What you have to do =
An exact copy is needed of the lines in the entries below from the line with "E103F near target" up to and including the line with "F52M beside target Lys31, Leu34 and Leu64.", and of nothing else. Leave the pictures out.

Data records START

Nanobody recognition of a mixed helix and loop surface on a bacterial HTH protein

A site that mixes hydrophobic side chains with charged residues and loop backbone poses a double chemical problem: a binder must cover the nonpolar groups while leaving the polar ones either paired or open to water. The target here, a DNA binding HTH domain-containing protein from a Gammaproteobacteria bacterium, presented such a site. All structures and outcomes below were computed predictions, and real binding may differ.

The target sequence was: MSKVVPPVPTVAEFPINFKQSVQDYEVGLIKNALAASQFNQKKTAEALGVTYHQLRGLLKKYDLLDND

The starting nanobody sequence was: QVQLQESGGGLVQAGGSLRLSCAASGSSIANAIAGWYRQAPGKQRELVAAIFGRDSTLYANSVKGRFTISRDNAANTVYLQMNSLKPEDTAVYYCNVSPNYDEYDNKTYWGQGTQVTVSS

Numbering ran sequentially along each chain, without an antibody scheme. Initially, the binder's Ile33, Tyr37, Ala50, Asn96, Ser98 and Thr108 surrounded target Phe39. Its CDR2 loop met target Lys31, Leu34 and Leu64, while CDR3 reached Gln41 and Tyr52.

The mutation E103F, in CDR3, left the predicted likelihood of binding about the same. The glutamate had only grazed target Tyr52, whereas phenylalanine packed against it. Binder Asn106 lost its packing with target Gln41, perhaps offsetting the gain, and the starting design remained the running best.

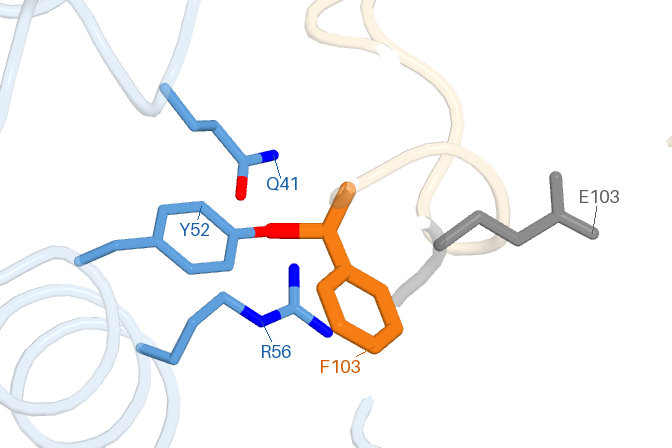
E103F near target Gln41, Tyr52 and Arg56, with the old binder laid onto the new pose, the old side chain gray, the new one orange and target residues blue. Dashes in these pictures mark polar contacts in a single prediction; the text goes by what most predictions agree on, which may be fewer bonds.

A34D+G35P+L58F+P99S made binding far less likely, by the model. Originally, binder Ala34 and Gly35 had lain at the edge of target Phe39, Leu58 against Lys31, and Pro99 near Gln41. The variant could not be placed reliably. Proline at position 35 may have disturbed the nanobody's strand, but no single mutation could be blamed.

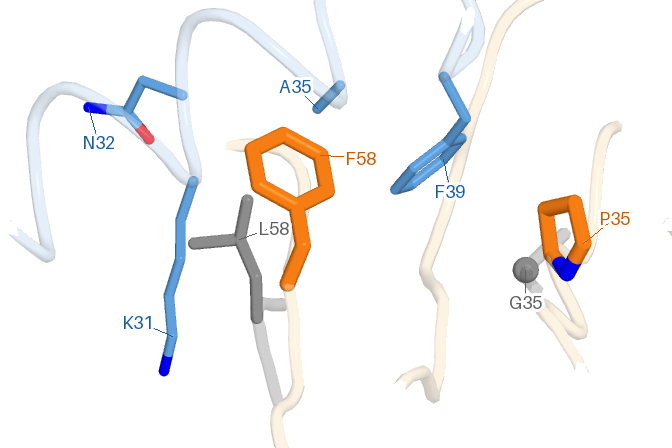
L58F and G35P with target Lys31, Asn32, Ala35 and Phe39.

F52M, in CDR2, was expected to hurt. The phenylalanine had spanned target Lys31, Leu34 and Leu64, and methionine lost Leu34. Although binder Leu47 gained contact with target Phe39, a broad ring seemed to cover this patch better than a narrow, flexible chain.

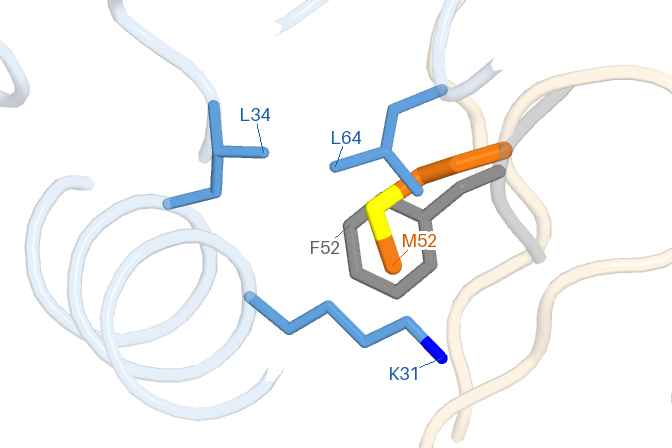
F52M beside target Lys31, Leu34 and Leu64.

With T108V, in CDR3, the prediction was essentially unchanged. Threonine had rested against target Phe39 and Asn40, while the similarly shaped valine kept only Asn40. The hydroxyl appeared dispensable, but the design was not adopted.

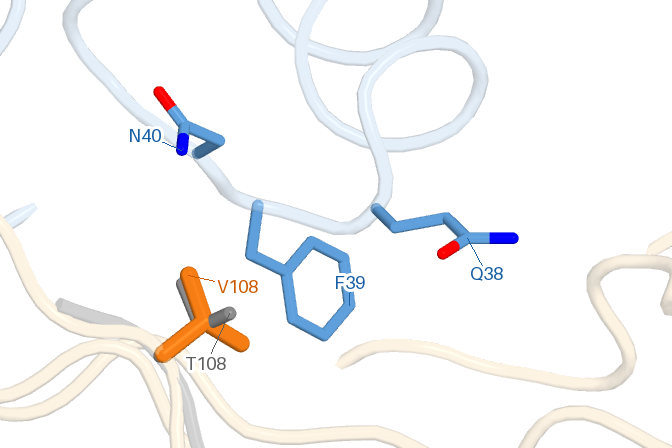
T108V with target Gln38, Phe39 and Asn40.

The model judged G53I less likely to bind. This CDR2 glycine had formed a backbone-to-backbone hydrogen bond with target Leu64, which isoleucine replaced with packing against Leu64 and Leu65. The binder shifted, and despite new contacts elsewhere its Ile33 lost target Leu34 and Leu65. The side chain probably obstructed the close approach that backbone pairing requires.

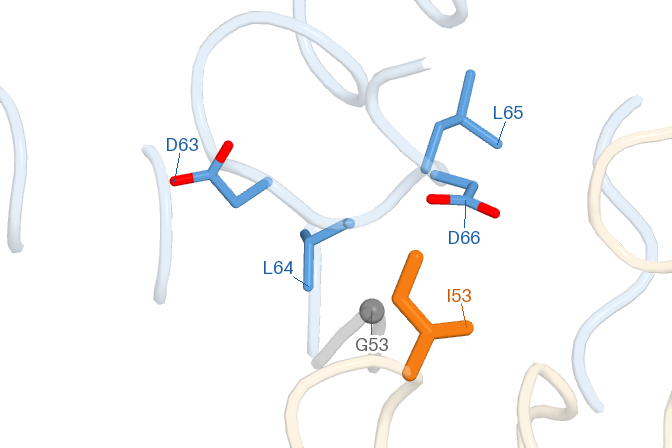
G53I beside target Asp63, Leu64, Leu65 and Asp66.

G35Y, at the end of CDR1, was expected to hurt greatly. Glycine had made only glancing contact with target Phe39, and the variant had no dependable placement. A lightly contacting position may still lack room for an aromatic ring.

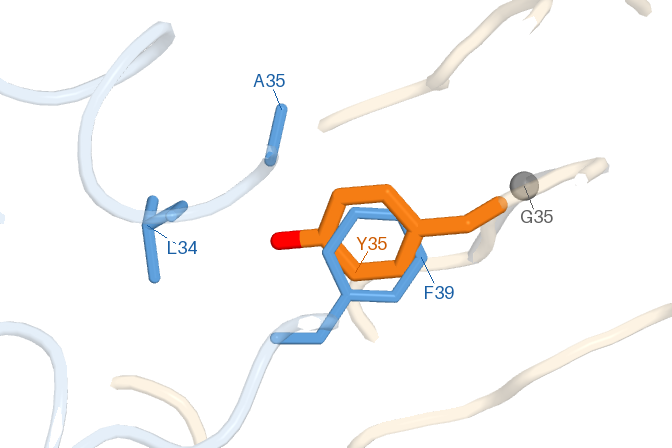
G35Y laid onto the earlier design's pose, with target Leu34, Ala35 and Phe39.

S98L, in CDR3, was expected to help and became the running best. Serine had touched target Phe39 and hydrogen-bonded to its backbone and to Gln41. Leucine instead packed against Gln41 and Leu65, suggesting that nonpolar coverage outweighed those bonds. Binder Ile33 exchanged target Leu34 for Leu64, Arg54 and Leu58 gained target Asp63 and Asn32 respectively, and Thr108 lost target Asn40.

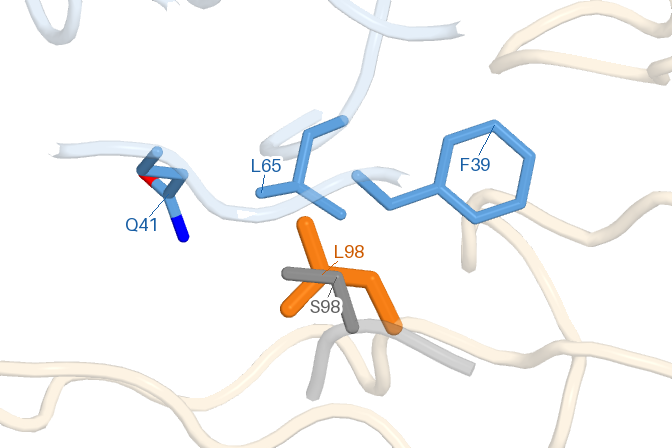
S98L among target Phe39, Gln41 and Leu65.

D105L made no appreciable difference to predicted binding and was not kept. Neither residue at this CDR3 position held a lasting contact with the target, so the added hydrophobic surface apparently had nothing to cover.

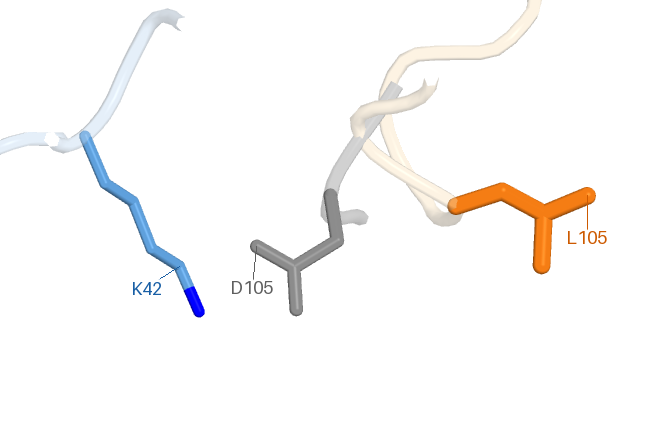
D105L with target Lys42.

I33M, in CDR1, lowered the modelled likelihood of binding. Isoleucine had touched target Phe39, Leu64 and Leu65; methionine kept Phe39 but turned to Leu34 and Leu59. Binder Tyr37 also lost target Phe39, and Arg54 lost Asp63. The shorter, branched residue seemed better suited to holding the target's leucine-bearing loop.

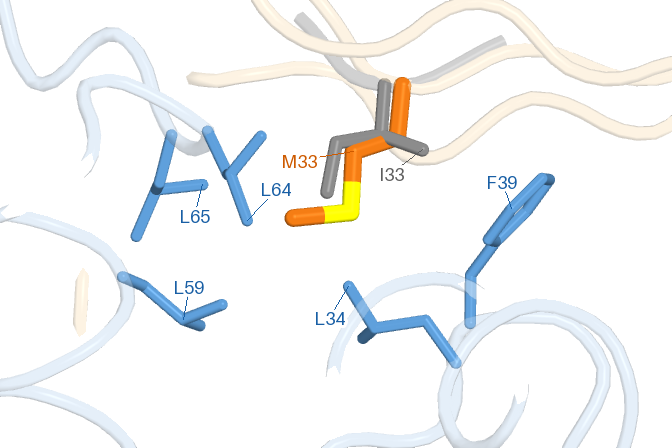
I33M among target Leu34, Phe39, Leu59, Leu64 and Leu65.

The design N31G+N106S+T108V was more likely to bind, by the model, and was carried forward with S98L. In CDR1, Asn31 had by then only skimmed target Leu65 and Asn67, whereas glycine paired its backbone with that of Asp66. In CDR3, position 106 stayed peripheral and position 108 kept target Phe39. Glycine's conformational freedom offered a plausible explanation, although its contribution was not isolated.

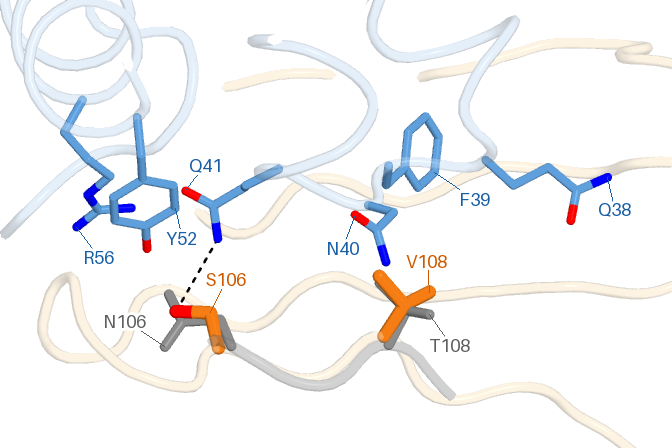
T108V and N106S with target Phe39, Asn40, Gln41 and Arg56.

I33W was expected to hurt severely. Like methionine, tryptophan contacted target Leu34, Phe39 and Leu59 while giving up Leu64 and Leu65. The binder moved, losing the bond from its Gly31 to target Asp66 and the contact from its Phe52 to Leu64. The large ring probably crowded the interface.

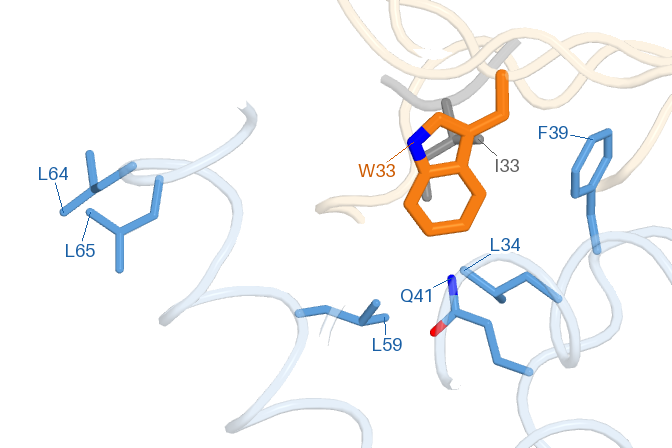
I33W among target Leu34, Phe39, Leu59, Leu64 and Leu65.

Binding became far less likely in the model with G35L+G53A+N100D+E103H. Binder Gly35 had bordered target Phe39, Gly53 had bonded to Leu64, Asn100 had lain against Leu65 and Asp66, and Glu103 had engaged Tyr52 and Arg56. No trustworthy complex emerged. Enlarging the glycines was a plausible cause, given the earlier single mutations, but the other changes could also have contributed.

Data records END

Written response =
E103F near target Gln41, Tyr52 and Arg56, with the old binder laid onto the new pose, the old side chain gray, the new one orange and target residues blue. Dashes in these pictures mark polar contacts in a single prediction; the text goes by what most predictions agree on, which may be fewer bonds.

A34D+G35P+L58F+P99S made binding far less likely, by the model. Originally, binder Ala34 and Gly35 had lain at the edge of target Phe39, Leu58 against Lys31, and Pro99 near Gln41. The variant could not be placed reliably. Proline at position 35 may have disturbed the nanobody's strand, but no single mutation could be blamed.

L58F and G35P with target Lys31, Asn32, Ala35 and Phe39.

F52M, in CDR2, was expected to hurt. The phenylalanine had spanned target Lys31, Leu34 and Leu64, and methionine lost Leu34. Although binder Leu47 gained contact with target Phe39, a broad ring seemed to cover this patch better than a narrow, flexible chain.

F52M beside target Lys31, Leu34 and Leu64.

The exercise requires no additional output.